A) Each row represents a different example probability distribution over two stimulus dimensions (s1 and s2). For each panel, the probabilities are defined over a lattice ranging from -1 to 1 (cropped to the central 65% to remove boundary artifacts). Top: uniform over s2 and Gaussian distributed over s1 (μ = 0, σ = 0.25). Upper middle: isotropic bivariate Gaussian (μ = 0, σ = 0.25 in both dimensions). Lower middle: bivariate generalized Gaussian (μ = 0, σs1 = 0.75, σs2 = 0.25, power = 1.1). Bottom: Gaussian distributed over s1, with a σ that varies non-linearly with s2 (this distribution is non-separable). B) For each probability distribution, we show a down-sampled and scaled visualization of the inverse density mapping function. The direction and length of the arrows illustrate how density will be mapped from sensory space into the stimulus space. C) For each probability distribution, we show an example neuronal population that has been warped to optimally encode the stimulus. For these visualizations, we chose a population of neurons with isotropic bivariate Gaussian tuning curves (σ = 0.05) tiling the space on a hexagonal lattice (spacing ≈ 0.2). Though these choices for the population are arbitrary, varying them does not change the qualitative properties of the warped populations. Circular domain boundaries were used for the bottom three examples. To account for the uniform probability in panel A (top row), the population illustrated in panel C (top row) was defined with a square rather than a circular domain boundary. D) On the right side of each population, a pair of 1-D samples are illustrated. For each sample, s2 is held constant and the tuning curves are visualized over s1. Neurons with a maximum normalized response of less than 0.2 within the sample are not visualized. The distribution of Fisher information in each 2-D population is shown in S2 Fig).
Fig 4.
Analysis of how lower-dimensional measurements of tuning curve properties (1-D gain and tuning width) relate to the higher-dimensional stimulus probability.

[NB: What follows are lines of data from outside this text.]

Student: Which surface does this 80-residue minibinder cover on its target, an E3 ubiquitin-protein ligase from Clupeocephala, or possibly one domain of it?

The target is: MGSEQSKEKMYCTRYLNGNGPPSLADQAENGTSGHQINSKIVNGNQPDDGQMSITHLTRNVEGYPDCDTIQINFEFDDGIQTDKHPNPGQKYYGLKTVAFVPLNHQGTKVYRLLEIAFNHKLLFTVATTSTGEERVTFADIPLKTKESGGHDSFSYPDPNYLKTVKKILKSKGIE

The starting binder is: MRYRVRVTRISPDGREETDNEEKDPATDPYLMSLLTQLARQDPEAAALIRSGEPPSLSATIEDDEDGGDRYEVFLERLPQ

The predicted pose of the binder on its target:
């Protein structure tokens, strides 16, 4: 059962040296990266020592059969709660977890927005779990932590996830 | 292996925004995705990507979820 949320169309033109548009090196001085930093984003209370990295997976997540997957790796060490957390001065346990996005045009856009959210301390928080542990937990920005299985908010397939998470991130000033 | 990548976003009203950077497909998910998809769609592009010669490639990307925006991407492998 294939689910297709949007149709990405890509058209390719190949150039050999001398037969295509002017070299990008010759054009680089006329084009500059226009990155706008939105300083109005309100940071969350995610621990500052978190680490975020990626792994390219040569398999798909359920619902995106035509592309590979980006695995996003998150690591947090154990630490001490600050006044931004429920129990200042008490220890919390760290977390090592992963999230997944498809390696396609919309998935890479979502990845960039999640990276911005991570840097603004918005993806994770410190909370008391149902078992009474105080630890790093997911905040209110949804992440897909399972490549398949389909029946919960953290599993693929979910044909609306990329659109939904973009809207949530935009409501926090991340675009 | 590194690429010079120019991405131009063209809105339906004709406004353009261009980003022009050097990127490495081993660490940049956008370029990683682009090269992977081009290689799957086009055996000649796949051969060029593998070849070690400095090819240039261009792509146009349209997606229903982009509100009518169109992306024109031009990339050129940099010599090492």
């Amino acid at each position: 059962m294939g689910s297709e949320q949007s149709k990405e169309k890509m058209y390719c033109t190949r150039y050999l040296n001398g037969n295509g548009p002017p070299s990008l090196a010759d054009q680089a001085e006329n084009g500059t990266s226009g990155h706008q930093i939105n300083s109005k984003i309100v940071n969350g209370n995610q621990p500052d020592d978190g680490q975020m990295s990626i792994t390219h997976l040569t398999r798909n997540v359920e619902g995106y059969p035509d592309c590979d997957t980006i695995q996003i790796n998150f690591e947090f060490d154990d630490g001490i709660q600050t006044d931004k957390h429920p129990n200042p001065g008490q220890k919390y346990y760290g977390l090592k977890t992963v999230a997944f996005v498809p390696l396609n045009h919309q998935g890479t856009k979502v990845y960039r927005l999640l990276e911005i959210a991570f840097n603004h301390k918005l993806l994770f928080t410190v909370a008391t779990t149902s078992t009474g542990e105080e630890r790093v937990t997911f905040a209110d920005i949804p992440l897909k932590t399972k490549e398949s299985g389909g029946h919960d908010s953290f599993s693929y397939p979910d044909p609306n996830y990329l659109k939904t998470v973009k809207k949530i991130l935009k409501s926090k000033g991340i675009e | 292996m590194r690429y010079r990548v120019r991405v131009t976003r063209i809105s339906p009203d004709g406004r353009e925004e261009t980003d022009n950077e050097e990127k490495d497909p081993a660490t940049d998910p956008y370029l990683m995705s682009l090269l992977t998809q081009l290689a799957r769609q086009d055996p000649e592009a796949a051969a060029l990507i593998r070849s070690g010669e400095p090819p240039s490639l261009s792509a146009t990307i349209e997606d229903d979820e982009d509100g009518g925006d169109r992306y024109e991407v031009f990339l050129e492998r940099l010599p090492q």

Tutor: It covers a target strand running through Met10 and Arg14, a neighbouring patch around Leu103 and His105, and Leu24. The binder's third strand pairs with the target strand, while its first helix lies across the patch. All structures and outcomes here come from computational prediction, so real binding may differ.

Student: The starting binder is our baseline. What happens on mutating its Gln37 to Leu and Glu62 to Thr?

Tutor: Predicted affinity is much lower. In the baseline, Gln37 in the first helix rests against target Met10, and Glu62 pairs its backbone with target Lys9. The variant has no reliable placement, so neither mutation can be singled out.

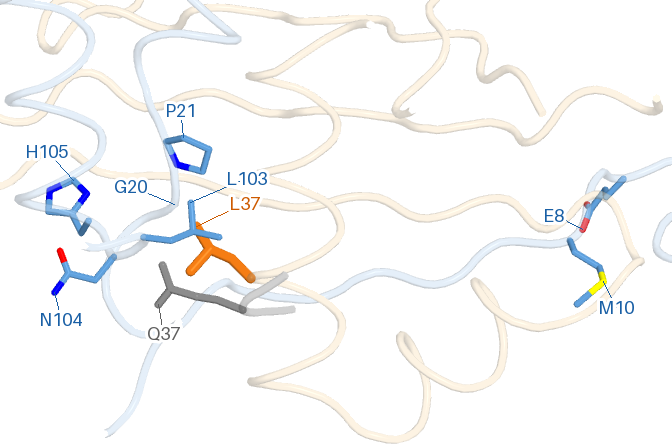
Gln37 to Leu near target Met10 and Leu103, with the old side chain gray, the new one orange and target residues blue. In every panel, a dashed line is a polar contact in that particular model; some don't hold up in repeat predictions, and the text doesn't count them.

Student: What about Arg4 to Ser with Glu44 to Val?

Four example neuronal populations are shown, which correspond to the probability distributions and optimized mappings in Fig 3 (re-plotted in the top row). We simulated a set of 1-D experiments by selecting a single value for either s1 or s2 and measuring the response gain (maximum response) and tuning sharpness (inverse of the full width half maximum) of a set of neurons within this ‘slice’ (σ pre-warping was 0.05). This method simulates what the measured neuronal gain and tuning bandwidth would be in an experiment in which one stimulus feature was held constant and the other was varied. (A-D) For each of the illustrated populations, these panels plot the 1-D tuning sharpness as a function of probability, for a sample of neurons (400-700 neurons). Samples that were drawn by holding s1 constant are shown in red, and samples drawn by holding s2 constant are in black. (E-H) These panels plot the 1-D response gain as a function of stimulus probability, as in the panels above. (I,J) We repeated these simulations 500 times for randomly generated 2-D stimulus probability distributions and calculated the correlation between gain/tuning and probability. Each probability distribution was a zero-centered, bivariate Gaussian with a random orientation and major/minor σ drawn uniformly from 0.1-0.4. For each simulation, the tuning curves were modeled as isotropic Gaussians with σ drawn uniformly from 0.03-0.07. A random 1-D slice was selected, and 25 neurons were sampled. P-values indicate the results of a Wilcoxon signed rank test determining whether the median correlation was significantly different from zero.